⟨

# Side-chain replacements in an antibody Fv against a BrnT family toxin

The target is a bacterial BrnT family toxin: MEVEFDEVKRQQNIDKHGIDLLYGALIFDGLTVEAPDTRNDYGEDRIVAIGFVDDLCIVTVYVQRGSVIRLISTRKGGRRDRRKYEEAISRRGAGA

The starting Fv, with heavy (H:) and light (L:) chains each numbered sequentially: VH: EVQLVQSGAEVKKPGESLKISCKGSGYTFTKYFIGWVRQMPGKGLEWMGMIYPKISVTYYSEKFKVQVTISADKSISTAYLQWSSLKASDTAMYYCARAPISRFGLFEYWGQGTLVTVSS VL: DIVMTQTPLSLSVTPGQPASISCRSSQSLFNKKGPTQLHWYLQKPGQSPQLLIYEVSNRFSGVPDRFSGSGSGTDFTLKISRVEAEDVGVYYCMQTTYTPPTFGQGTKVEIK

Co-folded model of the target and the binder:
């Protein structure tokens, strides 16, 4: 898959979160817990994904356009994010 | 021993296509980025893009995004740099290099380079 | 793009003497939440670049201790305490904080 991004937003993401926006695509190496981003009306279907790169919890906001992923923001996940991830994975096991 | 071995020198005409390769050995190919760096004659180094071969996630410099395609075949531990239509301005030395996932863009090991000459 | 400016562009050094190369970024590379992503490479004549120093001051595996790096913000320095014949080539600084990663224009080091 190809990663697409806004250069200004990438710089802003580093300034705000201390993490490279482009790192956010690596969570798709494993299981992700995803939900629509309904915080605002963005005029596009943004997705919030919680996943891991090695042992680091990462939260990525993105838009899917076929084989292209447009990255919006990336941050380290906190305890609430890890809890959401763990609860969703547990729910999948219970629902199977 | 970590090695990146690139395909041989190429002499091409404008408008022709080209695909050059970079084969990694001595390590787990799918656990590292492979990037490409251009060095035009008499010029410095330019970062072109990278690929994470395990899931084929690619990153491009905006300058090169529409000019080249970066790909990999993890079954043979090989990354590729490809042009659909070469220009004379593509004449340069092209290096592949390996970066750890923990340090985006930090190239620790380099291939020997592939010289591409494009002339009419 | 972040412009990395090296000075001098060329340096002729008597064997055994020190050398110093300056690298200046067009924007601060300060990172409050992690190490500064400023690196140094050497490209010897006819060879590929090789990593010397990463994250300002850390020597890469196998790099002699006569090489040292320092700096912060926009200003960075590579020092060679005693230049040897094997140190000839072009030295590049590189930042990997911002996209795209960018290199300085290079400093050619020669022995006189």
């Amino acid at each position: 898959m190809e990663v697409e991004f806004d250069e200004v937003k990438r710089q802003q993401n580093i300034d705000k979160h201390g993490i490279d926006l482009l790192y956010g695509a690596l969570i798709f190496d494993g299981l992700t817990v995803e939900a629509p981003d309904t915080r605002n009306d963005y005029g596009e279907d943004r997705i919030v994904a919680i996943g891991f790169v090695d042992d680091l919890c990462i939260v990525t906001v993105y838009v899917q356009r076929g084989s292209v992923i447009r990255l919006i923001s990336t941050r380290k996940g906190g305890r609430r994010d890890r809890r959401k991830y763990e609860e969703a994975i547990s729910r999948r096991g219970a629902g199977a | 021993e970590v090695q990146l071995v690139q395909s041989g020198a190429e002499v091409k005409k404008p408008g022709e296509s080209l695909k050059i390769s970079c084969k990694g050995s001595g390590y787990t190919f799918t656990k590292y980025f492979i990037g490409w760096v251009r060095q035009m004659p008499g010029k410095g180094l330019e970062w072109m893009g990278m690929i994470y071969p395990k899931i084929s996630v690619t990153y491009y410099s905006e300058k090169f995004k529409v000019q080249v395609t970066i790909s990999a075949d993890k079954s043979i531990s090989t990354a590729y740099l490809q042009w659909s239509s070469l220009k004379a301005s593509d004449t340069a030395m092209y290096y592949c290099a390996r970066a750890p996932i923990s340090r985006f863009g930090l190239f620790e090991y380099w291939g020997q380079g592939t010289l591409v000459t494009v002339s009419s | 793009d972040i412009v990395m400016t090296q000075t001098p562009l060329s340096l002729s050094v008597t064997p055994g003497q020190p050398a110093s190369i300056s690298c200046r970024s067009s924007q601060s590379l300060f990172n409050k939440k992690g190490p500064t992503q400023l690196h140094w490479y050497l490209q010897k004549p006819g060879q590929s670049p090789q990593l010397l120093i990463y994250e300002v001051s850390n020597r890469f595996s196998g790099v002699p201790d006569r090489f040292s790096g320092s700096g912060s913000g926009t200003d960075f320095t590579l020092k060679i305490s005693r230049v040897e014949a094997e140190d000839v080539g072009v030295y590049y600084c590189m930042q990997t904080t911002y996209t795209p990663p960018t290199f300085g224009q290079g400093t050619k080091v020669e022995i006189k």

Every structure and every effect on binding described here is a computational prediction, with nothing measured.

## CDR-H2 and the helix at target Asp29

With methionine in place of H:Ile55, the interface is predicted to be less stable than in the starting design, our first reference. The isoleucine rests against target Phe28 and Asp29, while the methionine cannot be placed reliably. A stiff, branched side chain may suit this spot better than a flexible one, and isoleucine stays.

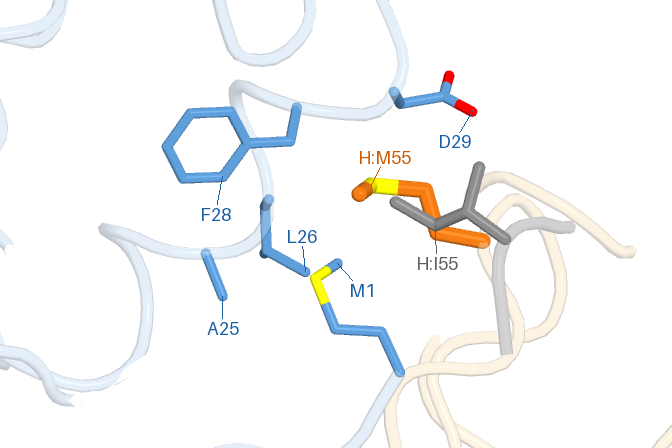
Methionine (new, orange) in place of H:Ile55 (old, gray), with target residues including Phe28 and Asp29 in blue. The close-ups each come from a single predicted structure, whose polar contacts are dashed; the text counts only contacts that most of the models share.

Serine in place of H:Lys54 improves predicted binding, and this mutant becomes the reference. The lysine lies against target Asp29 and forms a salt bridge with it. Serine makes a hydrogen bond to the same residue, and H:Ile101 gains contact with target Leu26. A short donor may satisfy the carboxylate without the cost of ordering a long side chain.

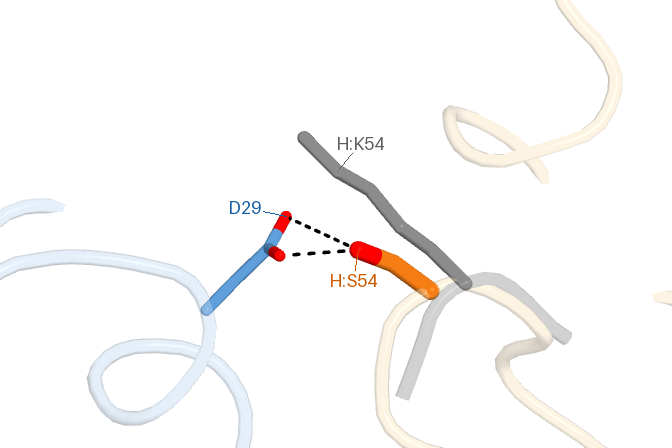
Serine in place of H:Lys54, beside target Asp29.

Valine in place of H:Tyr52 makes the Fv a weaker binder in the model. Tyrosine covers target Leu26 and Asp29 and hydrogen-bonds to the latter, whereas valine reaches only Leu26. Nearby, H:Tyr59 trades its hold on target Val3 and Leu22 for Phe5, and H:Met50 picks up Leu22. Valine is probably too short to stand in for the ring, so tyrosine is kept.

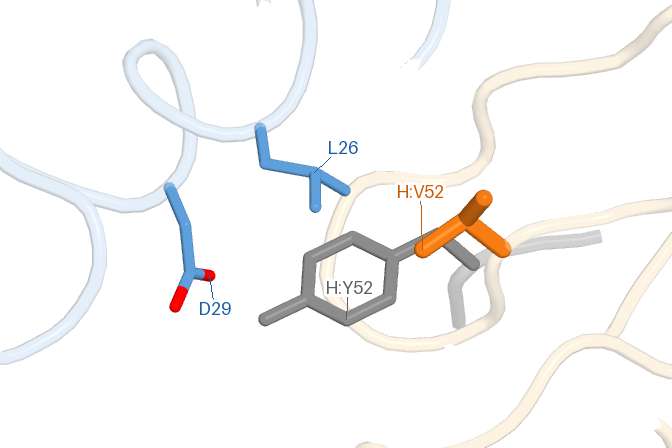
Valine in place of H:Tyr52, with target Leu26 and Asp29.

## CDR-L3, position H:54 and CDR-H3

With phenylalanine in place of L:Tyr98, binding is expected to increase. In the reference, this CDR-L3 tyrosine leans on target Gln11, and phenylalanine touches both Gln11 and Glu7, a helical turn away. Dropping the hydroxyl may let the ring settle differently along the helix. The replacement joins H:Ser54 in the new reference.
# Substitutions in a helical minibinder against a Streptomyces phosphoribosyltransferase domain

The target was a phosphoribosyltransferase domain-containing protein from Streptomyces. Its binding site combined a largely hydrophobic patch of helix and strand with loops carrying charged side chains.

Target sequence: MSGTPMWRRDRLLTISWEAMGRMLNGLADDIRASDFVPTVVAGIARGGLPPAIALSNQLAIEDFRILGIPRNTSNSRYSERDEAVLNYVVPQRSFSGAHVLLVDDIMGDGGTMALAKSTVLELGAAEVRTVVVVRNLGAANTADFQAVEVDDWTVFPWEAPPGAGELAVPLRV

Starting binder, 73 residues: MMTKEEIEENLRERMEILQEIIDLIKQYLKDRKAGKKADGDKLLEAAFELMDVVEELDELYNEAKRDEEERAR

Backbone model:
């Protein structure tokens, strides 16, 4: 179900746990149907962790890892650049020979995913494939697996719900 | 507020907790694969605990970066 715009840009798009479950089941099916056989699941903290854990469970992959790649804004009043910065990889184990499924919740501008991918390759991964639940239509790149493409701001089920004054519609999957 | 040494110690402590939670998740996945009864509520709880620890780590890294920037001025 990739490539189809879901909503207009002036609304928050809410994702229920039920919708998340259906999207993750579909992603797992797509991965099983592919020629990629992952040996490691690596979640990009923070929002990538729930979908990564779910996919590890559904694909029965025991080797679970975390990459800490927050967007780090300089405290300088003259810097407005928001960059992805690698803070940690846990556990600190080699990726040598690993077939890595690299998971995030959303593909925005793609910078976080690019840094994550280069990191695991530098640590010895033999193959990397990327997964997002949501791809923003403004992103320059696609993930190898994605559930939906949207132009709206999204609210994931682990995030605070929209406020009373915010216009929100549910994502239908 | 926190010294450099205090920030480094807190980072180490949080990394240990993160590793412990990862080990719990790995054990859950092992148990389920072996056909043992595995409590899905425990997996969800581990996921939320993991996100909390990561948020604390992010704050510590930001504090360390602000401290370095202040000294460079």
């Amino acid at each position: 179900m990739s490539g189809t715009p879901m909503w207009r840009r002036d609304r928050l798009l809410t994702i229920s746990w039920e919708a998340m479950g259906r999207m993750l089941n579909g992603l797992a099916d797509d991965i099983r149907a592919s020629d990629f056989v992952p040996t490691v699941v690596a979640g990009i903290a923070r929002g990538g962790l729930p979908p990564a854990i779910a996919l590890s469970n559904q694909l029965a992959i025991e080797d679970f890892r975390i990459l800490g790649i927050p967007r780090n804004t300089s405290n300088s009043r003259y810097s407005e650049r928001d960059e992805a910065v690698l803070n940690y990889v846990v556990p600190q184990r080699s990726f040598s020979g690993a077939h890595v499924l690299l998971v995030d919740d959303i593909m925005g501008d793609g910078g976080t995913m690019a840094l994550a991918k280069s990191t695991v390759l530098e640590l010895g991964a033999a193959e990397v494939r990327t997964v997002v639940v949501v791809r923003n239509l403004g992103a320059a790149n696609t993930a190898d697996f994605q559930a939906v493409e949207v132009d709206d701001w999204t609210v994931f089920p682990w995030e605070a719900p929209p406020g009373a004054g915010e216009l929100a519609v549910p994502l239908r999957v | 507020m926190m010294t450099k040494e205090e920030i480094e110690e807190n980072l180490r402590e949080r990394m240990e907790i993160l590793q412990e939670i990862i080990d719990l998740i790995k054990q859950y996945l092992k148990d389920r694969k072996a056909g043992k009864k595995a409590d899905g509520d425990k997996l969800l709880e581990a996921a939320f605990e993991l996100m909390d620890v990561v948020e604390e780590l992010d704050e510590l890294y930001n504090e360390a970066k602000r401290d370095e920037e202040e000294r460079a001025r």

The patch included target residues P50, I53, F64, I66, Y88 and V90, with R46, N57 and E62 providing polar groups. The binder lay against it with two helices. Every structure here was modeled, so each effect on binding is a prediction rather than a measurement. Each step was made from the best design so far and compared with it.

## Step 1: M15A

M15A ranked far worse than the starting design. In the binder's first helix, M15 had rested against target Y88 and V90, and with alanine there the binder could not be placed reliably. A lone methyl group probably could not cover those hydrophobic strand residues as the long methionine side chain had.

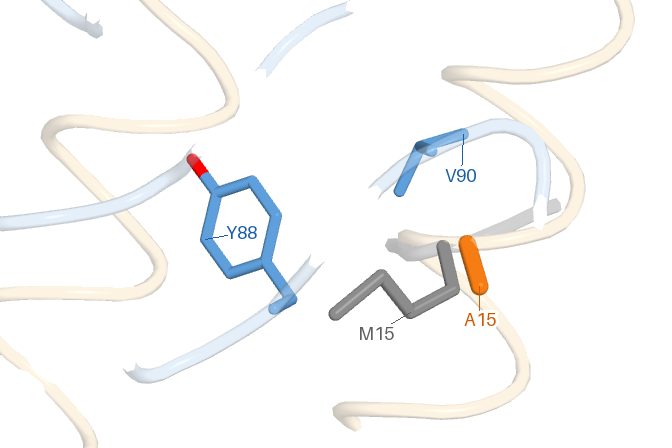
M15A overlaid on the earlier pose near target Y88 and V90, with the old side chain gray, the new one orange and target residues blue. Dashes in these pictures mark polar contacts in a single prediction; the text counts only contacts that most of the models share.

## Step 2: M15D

⟩

- [Exercise]: Beginning at the opening line of the data, transcribe each line exactly until you reach the line with "The target is", which you also include, and go no further.

- [Answer area]:
# Side-chain replacements in an antibody Fv against a BrnT family toxin

The target is a bacterial BrnT family toxin: MEVEFDEVKRQQNIDKHGIDLLYGALIFDGLTVEAPDTRNDYGEDRIVAIGFVDDLCIVTVYVQRGSVIRLISTRKGGRRDRRKYEEAISRRGAGA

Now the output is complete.